§ **How to complete this task**: Work out how many lines in the entries below include the word "salt", and give only that figure.

Items from a data source:
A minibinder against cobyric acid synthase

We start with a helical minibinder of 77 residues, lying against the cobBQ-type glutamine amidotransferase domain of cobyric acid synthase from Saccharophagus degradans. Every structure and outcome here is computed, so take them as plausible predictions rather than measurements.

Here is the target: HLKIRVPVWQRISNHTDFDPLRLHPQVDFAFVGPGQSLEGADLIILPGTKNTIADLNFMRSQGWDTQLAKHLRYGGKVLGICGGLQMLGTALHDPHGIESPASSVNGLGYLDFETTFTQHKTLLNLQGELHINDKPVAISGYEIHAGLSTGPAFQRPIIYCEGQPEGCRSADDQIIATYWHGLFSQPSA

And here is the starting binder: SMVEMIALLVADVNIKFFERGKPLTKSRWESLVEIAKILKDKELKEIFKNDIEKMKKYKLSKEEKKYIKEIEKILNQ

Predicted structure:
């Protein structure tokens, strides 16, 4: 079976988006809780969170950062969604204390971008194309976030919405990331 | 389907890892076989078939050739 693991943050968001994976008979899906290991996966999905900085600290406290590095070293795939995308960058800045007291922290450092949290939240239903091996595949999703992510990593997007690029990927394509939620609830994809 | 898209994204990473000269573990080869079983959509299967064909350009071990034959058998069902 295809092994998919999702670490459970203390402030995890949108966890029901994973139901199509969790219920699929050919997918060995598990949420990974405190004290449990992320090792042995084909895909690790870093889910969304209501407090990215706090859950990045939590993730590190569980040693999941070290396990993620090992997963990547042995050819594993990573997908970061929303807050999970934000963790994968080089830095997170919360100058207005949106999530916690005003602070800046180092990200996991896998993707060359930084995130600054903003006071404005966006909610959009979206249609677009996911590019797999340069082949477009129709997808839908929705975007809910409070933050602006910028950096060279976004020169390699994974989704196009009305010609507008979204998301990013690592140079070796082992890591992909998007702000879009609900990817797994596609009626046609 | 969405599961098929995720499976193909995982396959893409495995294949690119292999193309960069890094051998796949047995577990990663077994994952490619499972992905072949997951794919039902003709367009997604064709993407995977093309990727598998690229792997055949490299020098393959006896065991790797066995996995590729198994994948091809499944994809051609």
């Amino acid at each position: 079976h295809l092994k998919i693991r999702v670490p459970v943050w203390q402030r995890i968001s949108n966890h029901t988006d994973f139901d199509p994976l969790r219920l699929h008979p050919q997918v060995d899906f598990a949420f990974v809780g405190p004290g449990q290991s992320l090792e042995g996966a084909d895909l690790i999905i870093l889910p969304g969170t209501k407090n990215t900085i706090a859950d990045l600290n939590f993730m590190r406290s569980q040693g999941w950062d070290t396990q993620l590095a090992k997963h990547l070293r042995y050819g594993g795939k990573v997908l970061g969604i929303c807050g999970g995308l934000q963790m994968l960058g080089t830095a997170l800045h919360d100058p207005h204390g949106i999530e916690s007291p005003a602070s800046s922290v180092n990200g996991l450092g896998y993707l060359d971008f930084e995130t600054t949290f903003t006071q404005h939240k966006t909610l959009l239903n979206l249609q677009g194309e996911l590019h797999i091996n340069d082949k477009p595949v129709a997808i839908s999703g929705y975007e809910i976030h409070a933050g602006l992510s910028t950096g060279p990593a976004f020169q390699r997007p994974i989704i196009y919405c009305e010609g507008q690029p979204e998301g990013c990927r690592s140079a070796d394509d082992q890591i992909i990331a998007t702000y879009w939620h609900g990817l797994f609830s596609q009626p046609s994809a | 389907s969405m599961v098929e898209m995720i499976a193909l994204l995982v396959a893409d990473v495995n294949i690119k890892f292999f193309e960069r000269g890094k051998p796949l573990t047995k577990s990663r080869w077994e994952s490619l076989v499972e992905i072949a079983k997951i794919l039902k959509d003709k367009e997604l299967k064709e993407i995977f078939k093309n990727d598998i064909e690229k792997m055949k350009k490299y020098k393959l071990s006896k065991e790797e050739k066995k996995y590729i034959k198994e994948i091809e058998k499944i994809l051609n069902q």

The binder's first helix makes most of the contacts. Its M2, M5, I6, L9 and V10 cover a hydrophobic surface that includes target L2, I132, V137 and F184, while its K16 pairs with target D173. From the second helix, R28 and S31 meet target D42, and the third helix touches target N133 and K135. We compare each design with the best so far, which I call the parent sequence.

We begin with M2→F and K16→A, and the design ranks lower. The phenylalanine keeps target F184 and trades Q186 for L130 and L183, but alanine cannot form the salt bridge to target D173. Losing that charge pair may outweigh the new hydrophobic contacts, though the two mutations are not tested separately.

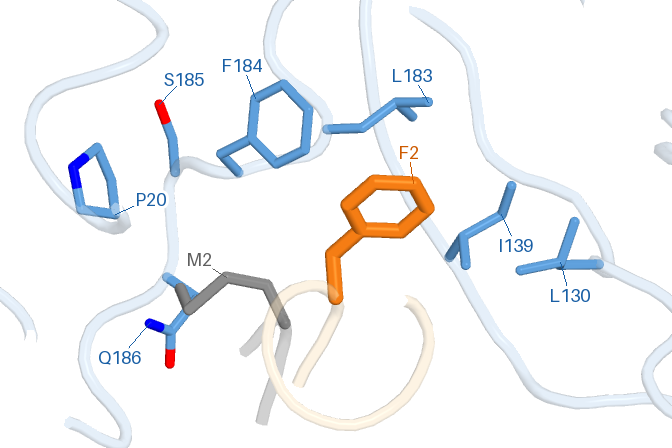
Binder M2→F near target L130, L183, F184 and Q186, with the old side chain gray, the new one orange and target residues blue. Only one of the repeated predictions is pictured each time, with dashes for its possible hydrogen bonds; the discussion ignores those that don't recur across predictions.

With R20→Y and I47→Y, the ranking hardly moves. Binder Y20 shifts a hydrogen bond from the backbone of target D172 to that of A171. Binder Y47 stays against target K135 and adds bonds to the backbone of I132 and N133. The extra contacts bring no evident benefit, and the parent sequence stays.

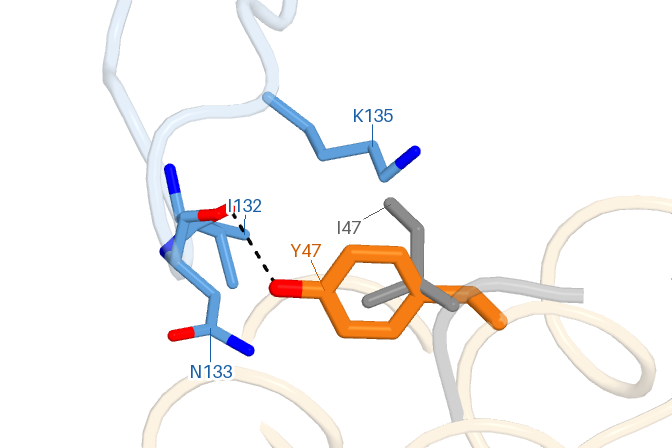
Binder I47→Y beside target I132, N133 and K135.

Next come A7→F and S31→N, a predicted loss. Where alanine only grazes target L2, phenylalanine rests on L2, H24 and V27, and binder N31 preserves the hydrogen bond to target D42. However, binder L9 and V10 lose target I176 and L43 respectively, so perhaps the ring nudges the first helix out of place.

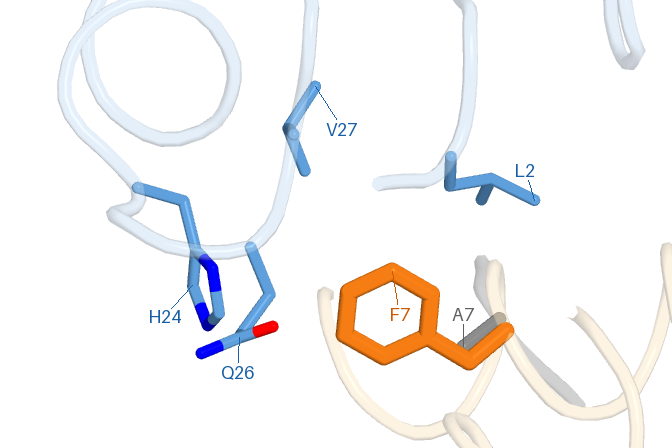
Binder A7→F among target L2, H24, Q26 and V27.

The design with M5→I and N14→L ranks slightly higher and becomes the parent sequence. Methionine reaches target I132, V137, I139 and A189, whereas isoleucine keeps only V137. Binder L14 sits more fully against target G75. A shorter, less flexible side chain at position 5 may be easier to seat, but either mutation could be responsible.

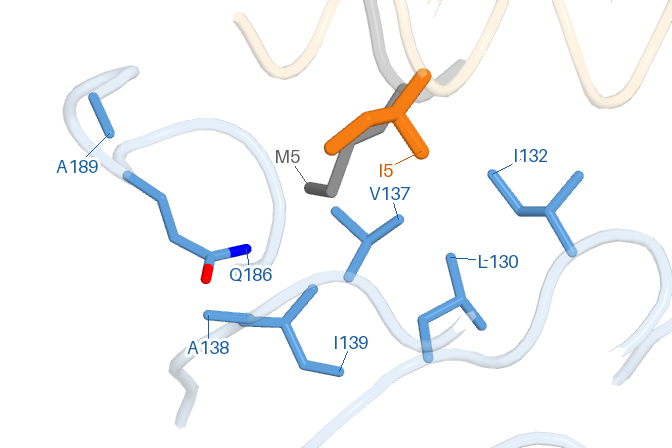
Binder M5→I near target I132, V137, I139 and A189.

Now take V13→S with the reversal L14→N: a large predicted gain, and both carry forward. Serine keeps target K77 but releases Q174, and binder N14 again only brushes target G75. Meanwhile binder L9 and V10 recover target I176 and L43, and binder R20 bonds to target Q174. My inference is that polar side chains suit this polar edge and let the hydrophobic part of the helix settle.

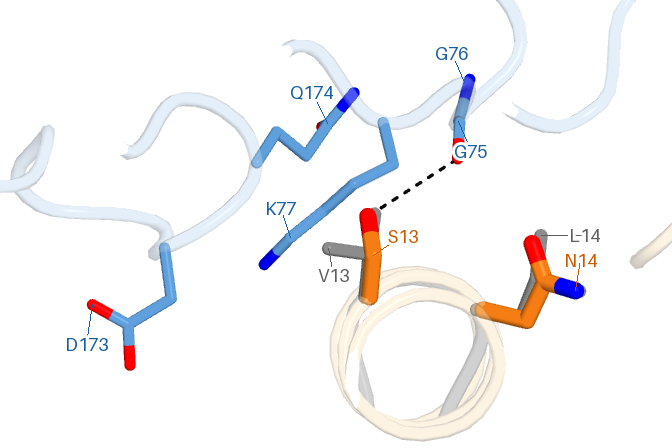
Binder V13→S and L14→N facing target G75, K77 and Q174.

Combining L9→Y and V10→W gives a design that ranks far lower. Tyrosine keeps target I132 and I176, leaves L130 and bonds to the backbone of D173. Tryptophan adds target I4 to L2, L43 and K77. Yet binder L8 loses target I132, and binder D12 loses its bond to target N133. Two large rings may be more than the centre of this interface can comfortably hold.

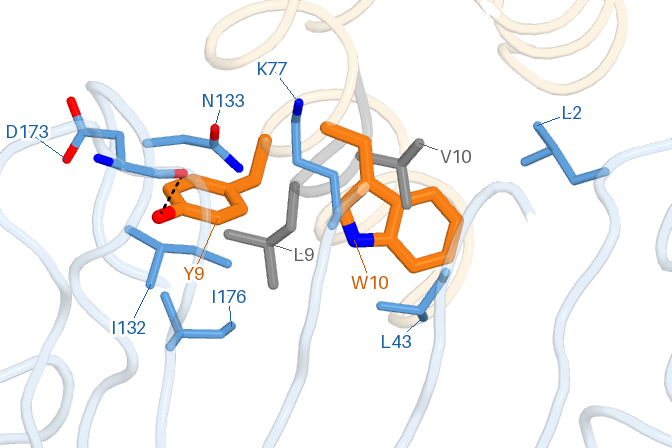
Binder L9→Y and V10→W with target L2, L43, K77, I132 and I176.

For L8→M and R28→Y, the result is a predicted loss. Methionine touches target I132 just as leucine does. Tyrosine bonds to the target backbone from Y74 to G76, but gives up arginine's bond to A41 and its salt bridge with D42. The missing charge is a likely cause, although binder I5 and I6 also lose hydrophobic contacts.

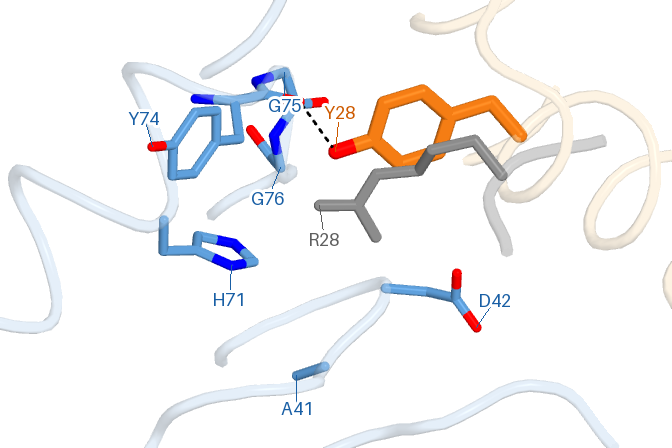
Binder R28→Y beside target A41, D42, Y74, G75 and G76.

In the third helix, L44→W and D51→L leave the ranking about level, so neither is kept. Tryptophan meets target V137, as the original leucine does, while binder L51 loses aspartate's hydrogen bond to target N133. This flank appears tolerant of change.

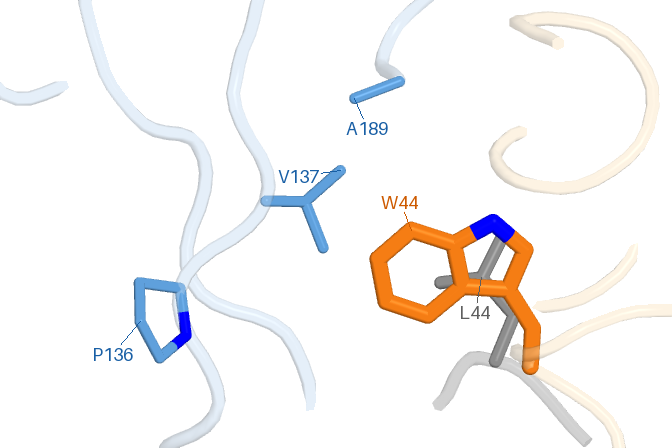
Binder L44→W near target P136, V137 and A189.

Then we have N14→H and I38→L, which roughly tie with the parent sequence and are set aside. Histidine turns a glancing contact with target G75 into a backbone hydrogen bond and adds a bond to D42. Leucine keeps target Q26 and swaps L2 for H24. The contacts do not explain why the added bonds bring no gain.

§ **Answer to this problem**: 2